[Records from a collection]
────
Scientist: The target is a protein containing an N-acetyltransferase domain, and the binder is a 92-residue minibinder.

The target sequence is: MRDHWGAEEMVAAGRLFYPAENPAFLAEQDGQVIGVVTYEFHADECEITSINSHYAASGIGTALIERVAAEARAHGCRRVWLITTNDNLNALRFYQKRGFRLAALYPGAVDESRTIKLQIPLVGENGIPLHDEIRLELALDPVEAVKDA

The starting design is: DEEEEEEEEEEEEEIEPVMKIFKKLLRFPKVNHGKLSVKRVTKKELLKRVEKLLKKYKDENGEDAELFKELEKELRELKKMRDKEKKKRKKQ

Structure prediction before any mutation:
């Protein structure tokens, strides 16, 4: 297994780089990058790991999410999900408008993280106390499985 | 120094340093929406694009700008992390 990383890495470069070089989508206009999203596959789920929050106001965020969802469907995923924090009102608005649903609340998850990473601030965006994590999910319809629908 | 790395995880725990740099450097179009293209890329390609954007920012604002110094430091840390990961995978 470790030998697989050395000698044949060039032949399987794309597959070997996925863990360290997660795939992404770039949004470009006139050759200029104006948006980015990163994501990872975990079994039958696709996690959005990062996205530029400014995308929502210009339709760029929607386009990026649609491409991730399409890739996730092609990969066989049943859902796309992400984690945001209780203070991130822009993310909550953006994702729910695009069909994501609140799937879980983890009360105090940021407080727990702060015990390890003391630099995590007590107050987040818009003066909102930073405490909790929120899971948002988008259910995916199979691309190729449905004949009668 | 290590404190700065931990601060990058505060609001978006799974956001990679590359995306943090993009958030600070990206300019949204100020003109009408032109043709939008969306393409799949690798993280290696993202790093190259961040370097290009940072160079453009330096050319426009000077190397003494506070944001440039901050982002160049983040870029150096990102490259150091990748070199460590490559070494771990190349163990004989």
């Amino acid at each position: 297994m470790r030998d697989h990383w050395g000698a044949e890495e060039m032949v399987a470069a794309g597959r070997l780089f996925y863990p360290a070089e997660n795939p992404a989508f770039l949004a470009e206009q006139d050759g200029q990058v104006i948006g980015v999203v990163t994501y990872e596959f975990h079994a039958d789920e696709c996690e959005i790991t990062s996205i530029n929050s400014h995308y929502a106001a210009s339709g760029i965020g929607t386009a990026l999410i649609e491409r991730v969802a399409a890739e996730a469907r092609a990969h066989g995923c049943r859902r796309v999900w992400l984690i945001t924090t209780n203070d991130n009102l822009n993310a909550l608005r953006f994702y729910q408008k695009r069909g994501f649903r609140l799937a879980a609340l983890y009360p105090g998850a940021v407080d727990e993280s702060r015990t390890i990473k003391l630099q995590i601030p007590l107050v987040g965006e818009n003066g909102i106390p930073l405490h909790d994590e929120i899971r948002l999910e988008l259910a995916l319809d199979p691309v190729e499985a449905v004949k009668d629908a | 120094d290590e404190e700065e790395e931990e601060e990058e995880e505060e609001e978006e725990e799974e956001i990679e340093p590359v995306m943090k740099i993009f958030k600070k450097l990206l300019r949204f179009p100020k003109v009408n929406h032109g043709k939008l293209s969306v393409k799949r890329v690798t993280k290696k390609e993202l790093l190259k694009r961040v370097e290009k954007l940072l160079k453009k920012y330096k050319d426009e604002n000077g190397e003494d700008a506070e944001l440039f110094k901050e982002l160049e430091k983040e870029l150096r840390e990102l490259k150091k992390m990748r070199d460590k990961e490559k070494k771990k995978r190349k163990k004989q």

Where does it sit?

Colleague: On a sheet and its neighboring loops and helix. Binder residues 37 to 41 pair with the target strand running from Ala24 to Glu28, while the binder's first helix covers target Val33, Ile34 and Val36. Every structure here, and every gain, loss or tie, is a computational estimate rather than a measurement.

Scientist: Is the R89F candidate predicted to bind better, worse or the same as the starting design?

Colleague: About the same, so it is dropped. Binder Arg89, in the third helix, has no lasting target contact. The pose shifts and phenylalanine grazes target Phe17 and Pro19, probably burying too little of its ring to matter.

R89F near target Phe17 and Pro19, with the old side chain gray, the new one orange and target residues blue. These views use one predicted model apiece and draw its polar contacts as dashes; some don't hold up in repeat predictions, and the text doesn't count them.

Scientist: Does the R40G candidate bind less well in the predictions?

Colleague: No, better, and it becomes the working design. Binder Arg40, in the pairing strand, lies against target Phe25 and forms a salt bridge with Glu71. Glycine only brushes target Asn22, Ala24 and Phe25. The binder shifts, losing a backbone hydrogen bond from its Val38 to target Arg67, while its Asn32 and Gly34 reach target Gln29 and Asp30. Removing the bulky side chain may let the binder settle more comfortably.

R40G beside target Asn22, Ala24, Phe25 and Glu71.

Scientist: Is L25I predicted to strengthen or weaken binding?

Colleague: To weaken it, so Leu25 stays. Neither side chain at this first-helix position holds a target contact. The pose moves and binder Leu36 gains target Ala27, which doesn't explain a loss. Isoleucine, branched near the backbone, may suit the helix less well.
────
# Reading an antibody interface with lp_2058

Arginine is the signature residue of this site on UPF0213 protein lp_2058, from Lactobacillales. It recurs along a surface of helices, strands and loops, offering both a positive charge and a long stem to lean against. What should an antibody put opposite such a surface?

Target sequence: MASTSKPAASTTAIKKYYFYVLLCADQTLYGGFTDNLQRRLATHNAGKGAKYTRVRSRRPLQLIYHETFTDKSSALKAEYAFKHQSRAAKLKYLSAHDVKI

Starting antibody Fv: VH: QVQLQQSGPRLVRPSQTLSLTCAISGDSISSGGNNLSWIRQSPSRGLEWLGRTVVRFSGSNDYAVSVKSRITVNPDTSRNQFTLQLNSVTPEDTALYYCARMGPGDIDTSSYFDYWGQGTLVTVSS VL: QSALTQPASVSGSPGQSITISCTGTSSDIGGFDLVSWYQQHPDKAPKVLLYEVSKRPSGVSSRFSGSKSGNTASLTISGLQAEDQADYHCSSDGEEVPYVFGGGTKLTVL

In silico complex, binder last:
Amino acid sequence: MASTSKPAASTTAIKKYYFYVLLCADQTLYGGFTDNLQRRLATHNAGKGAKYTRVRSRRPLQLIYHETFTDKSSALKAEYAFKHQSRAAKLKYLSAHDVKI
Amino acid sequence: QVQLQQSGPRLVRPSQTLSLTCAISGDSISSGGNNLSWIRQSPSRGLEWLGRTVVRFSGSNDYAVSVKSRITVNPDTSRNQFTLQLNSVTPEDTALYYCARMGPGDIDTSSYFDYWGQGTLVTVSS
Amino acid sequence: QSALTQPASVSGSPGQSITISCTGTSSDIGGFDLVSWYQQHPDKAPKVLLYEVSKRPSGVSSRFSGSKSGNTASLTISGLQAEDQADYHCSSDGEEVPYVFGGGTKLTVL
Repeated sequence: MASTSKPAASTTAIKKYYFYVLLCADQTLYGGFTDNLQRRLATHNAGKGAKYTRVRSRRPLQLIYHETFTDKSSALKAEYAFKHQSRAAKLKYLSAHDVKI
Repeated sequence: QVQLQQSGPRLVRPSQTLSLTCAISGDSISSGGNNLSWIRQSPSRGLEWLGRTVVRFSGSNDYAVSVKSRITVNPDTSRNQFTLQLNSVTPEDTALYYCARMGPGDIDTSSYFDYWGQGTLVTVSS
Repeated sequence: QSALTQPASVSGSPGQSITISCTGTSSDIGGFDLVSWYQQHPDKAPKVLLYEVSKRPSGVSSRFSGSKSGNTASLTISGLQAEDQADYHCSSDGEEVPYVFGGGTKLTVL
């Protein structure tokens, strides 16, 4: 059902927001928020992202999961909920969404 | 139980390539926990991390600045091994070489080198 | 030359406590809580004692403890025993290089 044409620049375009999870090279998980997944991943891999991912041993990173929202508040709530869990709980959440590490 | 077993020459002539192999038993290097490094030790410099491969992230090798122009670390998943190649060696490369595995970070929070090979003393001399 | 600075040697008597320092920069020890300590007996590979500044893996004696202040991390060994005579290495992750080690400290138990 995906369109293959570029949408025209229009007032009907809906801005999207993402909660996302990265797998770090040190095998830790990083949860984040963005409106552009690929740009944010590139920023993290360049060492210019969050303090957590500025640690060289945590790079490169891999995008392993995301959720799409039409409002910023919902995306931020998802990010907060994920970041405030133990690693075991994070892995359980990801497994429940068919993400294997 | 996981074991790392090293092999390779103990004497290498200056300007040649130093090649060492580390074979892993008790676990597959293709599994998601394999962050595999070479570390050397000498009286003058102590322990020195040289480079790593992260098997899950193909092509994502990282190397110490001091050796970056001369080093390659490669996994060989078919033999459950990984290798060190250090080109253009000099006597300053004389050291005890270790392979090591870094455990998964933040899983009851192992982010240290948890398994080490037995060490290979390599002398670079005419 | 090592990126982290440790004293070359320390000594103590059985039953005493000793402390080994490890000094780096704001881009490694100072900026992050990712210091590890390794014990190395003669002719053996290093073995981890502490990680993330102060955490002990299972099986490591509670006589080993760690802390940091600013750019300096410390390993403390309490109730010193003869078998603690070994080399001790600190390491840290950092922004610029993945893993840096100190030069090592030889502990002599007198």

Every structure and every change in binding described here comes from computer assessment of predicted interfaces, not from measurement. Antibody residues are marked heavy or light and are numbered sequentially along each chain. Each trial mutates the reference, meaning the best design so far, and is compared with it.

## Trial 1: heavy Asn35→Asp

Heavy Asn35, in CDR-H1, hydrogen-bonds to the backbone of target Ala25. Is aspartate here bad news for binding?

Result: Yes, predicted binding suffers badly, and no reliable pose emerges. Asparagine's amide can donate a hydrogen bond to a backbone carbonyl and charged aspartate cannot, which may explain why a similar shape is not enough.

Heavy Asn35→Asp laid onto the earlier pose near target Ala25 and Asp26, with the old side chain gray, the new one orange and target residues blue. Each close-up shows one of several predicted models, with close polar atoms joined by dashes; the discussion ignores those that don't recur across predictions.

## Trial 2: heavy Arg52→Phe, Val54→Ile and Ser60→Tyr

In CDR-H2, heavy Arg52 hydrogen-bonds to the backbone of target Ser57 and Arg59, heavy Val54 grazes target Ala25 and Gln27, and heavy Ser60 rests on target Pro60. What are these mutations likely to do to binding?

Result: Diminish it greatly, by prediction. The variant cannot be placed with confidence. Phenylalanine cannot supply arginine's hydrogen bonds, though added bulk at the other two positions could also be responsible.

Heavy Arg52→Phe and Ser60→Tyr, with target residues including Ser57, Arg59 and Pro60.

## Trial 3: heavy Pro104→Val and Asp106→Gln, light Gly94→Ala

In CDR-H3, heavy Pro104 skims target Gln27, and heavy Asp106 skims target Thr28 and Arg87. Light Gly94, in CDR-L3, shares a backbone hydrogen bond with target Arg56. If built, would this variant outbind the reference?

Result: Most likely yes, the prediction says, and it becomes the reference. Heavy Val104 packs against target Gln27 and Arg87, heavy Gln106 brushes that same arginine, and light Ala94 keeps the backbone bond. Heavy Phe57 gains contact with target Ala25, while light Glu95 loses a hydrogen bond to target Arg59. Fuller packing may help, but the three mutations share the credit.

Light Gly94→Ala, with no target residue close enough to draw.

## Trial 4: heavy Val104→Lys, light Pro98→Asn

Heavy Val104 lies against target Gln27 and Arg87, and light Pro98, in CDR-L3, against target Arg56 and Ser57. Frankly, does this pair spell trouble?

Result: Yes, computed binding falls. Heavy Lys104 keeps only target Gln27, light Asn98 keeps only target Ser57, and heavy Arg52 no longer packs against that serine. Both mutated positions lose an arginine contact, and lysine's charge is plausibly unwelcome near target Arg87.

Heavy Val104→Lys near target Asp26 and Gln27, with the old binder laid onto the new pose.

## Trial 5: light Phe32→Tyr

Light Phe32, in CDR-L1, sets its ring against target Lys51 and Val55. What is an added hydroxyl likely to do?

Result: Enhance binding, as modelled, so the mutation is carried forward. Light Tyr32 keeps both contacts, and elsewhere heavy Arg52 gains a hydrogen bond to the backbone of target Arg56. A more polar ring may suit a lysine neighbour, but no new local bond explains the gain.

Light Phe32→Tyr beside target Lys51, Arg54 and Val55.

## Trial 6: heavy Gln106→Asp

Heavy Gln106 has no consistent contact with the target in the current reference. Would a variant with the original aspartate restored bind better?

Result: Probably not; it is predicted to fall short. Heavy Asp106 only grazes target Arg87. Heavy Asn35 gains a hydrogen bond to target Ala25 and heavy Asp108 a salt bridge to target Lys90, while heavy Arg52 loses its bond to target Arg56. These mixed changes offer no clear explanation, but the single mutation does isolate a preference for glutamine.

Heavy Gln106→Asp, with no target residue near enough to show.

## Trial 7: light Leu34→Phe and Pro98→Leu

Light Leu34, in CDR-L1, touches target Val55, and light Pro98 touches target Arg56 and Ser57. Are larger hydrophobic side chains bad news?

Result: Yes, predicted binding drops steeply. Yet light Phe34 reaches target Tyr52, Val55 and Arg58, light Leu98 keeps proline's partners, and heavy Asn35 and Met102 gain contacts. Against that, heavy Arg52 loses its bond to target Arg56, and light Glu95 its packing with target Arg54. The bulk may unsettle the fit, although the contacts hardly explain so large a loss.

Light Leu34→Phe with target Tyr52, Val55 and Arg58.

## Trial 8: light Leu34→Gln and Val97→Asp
────
Quote the data above from the line containing "Scientist: Is L25I" to the line containing "Colleague: To weaken", inclusive, and stop.

## Response area
Scientist: Is L25I predicted to strengthen or weaken binding?

Colleague: To weaken it, so Leu25 stays. Neither side chain at this first-helix position holds a target contact. The pose moves and binder Leu36 gains target Ala27, which doesn't explain a loss. Isoleucine, branched near the backbone, may suit the helix less well.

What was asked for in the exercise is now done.